▸ **Exercise requirements**: After locating the line that contains "## Variant 1: positions 26 and 31" in the data below, set down exactly that line and each one after it through the line that contains "With Glu26→Asp and", and nothing more.

▸ **Records provided**:
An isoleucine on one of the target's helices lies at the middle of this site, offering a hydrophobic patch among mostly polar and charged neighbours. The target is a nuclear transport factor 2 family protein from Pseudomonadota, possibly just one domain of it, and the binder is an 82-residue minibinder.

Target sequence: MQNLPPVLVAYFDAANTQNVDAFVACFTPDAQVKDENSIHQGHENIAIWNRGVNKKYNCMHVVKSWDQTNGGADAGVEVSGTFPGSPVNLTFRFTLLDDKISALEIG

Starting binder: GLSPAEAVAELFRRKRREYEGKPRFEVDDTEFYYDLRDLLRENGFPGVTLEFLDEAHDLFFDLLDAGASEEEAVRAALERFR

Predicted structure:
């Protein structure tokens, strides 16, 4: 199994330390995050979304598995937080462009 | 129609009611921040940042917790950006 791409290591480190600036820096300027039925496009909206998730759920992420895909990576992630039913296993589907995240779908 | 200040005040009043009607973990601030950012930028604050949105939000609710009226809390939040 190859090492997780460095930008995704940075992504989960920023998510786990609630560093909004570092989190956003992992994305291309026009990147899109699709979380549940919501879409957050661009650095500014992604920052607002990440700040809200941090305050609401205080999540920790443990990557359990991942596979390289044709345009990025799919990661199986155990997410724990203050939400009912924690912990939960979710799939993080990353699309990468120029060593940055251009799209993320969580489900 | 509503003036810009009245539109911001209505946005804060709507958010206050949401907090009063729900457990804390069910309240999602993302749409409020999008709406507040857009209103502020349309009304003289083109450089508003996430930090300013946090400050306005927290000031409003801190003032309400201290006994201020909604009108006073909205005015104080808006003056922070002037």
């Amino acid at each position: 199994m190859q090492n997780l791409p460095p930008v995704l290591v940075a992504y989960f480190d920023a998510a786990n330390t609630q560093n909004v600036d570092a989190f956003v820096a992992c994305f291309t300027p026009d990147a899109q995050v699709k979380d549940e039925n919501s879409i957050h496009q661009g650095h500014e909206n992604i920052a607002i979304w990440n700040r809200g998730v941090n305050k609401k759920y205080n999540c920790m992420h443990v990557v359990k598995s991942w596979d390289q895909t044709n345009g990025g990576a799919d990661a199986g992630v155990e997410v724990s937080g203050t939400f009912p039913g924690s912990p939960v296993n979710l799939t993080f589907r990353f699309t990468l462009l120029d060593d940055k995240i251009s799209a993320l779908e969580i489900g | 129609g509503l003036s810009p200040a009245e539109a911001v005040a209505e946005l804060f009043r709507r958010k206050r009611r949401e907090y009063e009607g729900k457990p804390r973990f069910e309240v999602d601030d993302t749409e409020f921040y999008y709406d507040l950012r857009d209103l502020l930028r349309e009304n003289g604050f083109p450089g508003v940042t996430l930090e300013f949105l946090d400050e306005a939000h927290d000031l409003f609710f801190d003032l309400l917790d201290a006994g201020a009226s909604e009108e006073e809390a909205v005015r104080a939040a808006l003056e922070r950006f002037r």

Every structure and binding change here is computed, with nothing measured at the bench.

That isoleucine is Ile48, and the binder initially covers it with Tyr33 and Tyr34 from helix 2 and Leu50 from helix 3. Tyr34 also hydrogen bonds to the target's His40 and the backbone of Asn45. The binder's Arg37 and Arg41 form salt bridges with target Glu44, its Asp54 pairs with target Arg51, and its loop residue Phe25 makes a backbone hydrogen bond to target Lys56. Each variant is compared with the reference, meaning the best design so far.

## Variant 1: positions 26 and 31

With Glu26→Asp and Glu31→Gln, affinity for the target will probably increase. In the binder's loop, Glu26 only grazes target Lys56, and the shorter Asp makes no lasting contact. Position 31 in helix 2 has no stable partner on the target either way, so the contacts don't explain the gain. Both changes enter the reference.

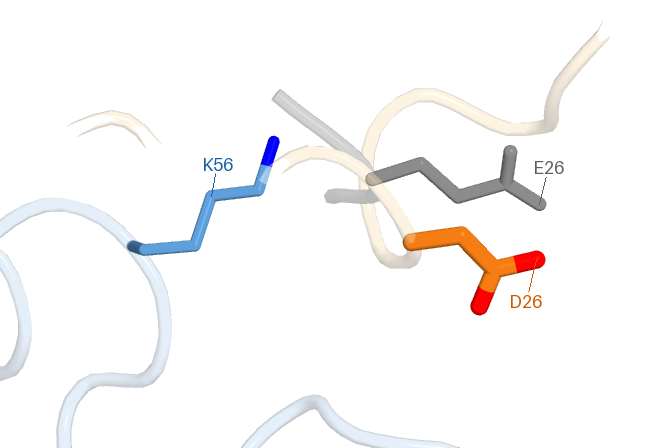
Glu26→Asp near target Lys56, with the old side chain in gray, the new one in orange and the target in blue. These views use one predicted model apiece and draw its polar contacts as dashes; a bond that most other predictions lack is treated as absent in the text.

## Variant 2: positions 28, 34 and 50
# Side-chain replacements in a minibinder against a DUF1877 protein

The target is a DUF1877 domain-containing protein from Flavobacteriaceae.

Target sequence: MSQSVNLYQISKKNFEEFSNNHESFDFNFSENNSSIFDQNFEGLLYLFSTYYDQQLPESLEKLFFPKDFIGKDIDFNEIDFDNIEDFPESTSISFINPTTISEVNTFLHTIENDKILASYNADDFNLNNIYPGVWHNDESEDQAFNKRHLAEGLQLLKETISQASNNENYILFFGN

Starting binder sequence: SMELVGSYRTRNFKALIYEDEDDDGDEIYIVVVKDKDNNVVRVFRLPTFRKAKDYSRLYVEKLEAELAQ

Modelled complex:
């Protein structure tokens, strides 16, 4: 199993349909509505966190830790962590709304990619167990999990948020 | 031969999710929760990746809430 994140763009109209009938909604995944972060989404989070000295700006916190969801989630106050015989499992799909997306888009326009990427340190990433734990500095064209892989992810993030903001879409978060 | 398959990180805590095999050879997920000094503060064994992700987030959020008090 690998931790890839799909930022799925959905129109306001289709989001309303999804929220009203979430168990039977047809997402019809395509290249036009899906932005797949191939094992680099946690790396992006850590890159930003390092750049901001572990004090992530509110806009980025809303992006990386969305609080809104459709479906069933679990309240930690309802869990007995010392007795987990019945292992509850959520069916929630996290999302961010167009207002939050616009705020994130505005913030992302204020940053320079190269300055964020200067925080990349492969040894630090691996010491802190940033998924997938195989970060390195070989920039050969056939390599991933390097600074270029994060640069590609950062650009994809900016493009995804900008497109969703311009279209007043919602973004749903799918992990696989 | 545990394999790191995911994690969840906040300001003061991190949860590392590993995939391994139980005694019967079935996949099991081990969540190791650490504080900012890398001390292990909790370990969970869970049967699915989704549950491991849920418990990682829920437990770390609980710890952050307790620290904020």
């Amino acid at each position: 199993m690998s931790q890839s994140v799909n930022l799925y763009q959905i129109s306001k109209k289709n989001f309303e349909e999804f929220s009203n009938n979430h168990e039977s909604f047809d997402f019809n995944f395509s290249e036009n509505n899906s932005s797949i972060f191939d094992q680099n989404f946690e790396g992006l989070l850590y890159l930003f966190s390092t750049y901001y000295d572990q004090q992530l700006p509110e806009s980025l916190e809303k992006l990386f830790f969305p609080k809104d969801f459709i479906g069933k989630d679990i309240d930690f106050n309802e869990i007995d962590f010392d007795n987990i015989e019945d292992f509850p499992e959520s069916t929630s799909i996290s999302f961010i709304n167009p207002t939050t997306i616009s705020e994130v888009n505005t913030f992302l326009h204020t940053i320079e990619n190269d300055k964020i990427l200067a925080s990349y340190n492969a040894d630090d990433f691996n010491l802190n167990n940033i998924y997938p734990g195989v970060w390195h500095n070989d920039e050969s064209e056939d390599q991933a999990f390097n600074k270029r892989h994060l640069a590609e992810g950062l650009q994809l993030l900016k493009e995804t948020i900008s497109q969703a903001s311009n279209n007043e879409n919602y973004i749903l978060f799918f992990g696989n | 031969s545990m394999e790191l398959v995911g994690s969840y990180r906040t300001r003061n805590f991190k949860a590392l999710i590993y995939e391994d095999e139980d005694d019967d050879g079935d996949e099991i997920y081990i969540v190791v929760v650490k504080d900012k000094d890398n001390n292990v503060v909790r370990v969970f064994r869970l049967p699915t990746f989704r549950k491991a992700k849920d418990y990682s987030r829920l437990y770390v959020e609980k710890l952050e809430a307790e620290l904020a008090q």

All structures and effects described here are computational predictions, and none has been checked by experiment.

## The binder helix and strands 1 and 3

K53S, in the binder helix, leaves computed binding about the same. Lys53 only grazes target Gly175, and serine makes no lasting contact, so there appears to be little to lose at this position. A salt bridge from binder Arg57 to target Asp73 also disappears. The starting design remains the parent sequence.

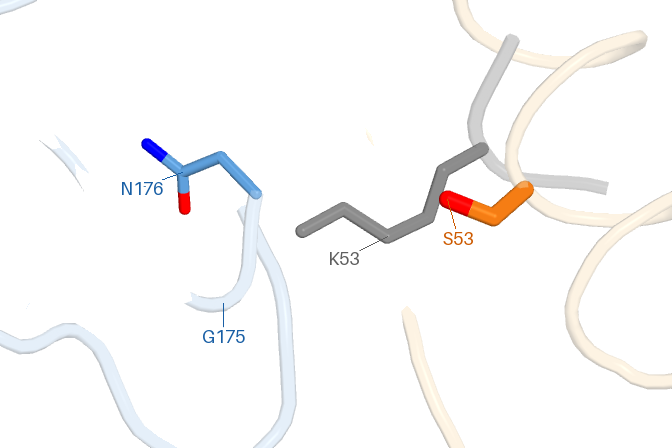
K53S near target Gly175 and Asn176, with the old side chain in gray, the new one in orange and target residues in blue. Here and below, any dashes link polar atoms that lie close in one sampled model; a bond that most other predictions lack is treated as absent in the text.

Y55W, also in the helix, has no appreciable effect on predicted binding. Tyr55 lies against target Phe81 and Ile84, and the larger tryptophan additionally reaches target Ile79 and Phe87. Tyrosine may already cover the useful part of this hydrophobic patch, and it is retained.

▸ **Reply**:
## Variant 1: positions 26 and 31

With Glu26→Asp and Glu31→Gln, affinity for the target will probably increase. In the binder's loop, Glu26 only grazes target Lys56, and the shorter Asp makes no lasting contact. Position 31 in helix 2 has no stable partner on the target either way, so the contacts don't explain the gain. Both changes enter the reference.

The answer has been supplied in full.